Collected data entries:
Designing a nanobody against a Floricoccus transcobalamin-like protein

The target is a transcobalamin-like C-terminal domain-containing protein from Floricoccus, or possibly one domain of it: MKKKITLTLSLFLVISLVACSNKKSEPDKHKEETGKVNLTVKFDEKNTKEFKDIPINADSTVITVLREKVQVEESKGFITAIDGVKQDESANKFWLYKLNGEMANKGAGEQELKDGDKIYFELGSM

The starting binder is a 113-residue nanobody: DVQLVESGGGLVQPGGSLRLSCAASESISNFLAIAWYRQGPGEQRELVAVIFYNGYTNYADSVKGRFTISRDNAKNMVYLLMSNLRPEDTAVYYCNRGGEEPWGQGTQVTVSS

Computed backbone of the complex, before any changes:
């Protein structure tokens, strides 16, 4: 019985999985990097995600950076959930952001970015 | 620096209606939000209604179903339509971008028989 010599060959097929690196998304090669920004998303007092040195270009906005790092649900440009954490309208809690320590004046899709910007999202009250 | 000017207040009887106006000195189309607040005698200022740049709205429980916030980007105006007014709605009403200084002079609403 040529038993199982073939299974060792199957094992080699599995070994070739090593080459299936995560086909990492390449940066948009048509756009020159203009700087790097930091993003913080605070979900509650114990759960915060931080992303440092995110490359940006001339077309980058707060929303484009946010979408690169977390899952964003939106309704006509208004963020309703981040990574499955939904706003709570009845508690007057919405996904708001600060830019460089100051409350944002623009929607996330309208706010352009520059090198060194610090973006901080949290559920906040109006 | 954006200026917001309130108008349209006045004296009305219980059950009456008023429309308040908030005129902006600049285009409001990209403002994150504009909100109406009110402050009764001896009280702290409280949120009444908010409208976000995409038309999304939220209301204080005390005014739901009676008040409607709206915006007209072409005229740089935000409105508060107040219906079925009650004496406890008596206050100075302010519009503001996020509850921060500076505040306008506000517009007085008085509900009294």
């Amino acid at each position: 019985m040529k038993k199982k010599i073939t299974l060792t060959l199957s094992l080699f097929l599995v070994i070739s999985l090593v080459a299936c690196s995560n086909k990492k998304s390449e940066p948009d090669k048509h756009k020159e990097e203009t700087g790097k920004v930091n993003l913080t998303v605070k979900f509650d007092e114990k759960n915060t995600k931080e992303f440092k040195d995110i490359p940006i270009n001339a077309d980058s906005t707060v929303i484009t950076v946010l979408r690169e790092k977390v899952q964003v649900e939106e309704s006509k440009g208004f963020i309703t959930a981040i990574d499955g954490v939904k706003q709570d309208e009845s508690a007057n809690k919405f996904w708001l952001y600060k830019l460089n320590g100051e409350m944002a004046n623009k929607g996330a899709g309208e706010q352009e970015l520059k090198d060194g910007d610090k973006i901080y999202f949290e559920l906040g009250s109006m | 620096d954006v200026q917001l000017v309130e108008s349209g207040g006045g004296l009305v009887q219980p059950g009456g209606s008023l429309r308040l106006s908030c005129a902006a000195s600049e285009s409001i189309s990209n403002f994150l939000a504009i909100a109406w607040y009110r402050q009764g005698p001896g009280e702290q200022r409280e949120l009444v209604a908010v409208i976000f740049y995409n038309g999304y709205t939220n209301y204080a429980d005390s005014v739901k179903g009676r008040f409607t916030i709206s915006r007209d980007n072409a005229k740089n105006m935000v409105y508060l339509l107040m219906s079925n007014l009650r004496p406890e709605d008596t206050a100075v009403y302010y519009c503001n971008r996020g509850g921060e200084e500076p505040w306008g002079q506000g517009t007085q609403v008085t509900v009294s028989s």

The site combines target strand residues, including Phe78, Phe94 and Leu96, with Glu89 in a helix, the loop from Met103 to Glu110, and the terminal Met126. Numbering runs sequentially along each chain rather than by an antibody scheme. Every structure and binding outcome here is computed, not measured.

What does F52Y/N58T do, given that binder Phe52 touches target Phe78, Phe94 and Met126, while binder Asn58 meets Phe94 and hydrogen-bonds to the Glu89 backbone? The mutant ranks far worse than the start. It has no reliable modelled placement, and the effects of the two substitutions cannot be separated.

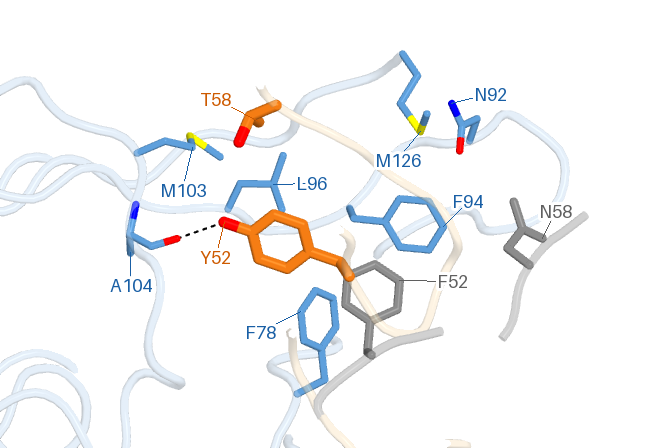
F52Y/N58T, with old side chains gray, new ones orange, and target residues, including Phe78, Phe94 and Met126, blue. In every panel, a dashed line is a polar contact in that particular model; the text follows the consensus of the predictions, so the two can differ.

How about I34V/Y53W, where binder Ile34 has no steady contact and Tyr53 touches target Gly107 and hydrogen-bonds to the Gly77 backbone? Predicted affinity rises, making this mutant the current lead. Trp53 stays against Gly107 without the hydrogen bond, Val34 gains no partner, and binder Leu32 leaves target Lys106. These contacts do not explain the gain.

EXERCISE BRIEF: Each line above has to be returned exactly. Drop the pictures.

RESULT:
Designing a nanobody against a Floricoccus transcobalamin-like protein

The target is a transcobalamin-like C-terminal domain-containing protein from Floricoccus, or possibly one domain of it: MKKKITLTLSLFLVISLVACSNKKSEPDKHKEETGKVNLTVKFDEKNTKEFKDIPINADSTVITVLREKVQVEESKGFITAIDGVKQDESANKFWLYKLNGEMANKGAGEQELKDGDKIYFELGSM

The starting binder is a 113-residue nanobody: DVQLVESGGGLVQPGGSLRLSCAASESISNFLAIAWYRQGPGEQRELVAVIFYNGYTNYADSVKGRFTISRDNAKNMVYLLMSNLRPEDTAVYYCNRGGEEPWGQGTQVTVSS

Computed backbone of the complex, before any changes:
């Protein structure tokens, strides 16, 4: 019985999985990097995600950076959930952001970015 | 620096209606939000209604179903339509971008028989 010599060959097929690196998304090669920004998303007092040195270009906005790092649900440009954490309208809690320590004046899709910007999202009250 | 000017207040009887106006000195189309607040005698200022740049709205429980916030980007105006007014709605009403200084002079609403 040529038993199982073939299974060792199957094992080699599995070994070739090593080459299936995560086909990492390449940066948009048509756009020159203009700087790097930091993003913080605070979900509650114990759960915060931080992303440092995110490359940006001339077309980058707060929303484009946010979408690169977390899952964003939106309704006509208004963020309703981040990574499955939904706003709570009845508690007057919405996904708001600060830019460089100051409350944002623009929607996330309208706010352009520059090198060194610090973006901080949290559920906040109006 | 954006200026917001309130108008349209006045004296009305219980059950009456008023429309308040908030005129902006600049285009409001990209403002994150504009909100109406009110402050009764001896009280702290409280949120009444908010409208976000995409038309999304939220209301204080005390005014739901009676008040409607709206915006007209072409005229740089935000409105508060107040219906079925009650004496406890008596206050100075302010519009503001996020509850921060500076505040306008506000517009007085008085509900009294």
């Amino acid at each position: 019985m040529k038993k199982k010599i073939t299974l060792t060959l199957s094992l080699f097929l599995v070994i070739s999985l090593v080459a299936c690196s995560n086909k990492k998304s390449e940066p948009d090669k048509h756009k020159e990097e203009t700087g790097k920004v930091n993003l913080t998303v605070k979900f509650d007092e114990k759960n915060t995600k931080e992303f440092k040195d995110i490359p940006i270009n001339a077309d980058s906005t707060v929303i484009t950076v946010l979408r690169e790092k977390v899952q964003v649900e939106e309704s006509k440009g208004f963020i309703t959930a981040i990574d499955g954490v939904k706003q709570d309208e009845s508690a007057n809690k919405f996904w708001l952001y600060k830019l460089n320590g100051e409350m944002a004046n623009k929607g996330a899709g309208e706010q352009e970015l520059k090198d060194g910007d610090k973006i901080y999202f949290e559920l906040g009250s109006m | 620096d954006v200026q917001l000017v309130e108008s349209g207040g006045g004296l009305v009887q219980p059950g009456g209606s008023l429309r308040l106006s908030c005129a902006a000195s600049e285009s409001i189309s990209n403002f994150l939000a504009i909100a109406w607040y009110r402050q009764g005698p001896g009280e702290q200022r409280e949120l009444v209604a908010v409208i976000f740049y995409n038309g999304y709205t939220n209301y204080a429980d005390s005014v739901k179903g009676r008040f409607t916030i709206s915006r007209d980007n072409a005229k740089n105006m935000v409105y508060l339509l107040m219906s079925n007014l009650r004496p406890e709605d008596t206050a100075v009403y302010y519009c503001n971008r996020g509850g921060e200084e500076p505040w306008g002079q506000g517009t007085q609403v008085t509900v009294s028989s």

The site combines target strand residues, including Phe78, Phe94 and Leu96, with Glu89 in a helix, the loop from Met103 to Glu110, and the terminal Met126. Numbering runs sequentially along each chain rather than by an antibody scheme. Every structure and binding outcome here is computed, not measured.

What does F52Y/N58T do, given that binder Phe52 touches target Phe78, Phe94 and Met126, while binder Asn58 meets Phe94 and hydrogen-bonds to the Glu89 backbone? The mutant ranks far worse than the start. It has no reliable modelled placement, and the effects of the two substitutions cannot be separated.

F52Y/N58T, with old side chains gray, new ones orange, and target residues, including Phe78, Phe94 and Met126, blue. In every panel, a dashed line is a polar contact in that particular model; the text follows the consensus of the predictions, so the two can differ.

How about I34V/Y53W, where binder Ile34 has no steady contact and Tyr53 touches target Gly107 and hydrogen-bonds to the Gly77 backbone? Predicted affinity rises, making this mutant the current lead. Trp53 stays against Gly107 without the hydrogen bond, Val34 gains no partner, and binder Leu32 leaves target Lys106. These contacts do not explain the gain.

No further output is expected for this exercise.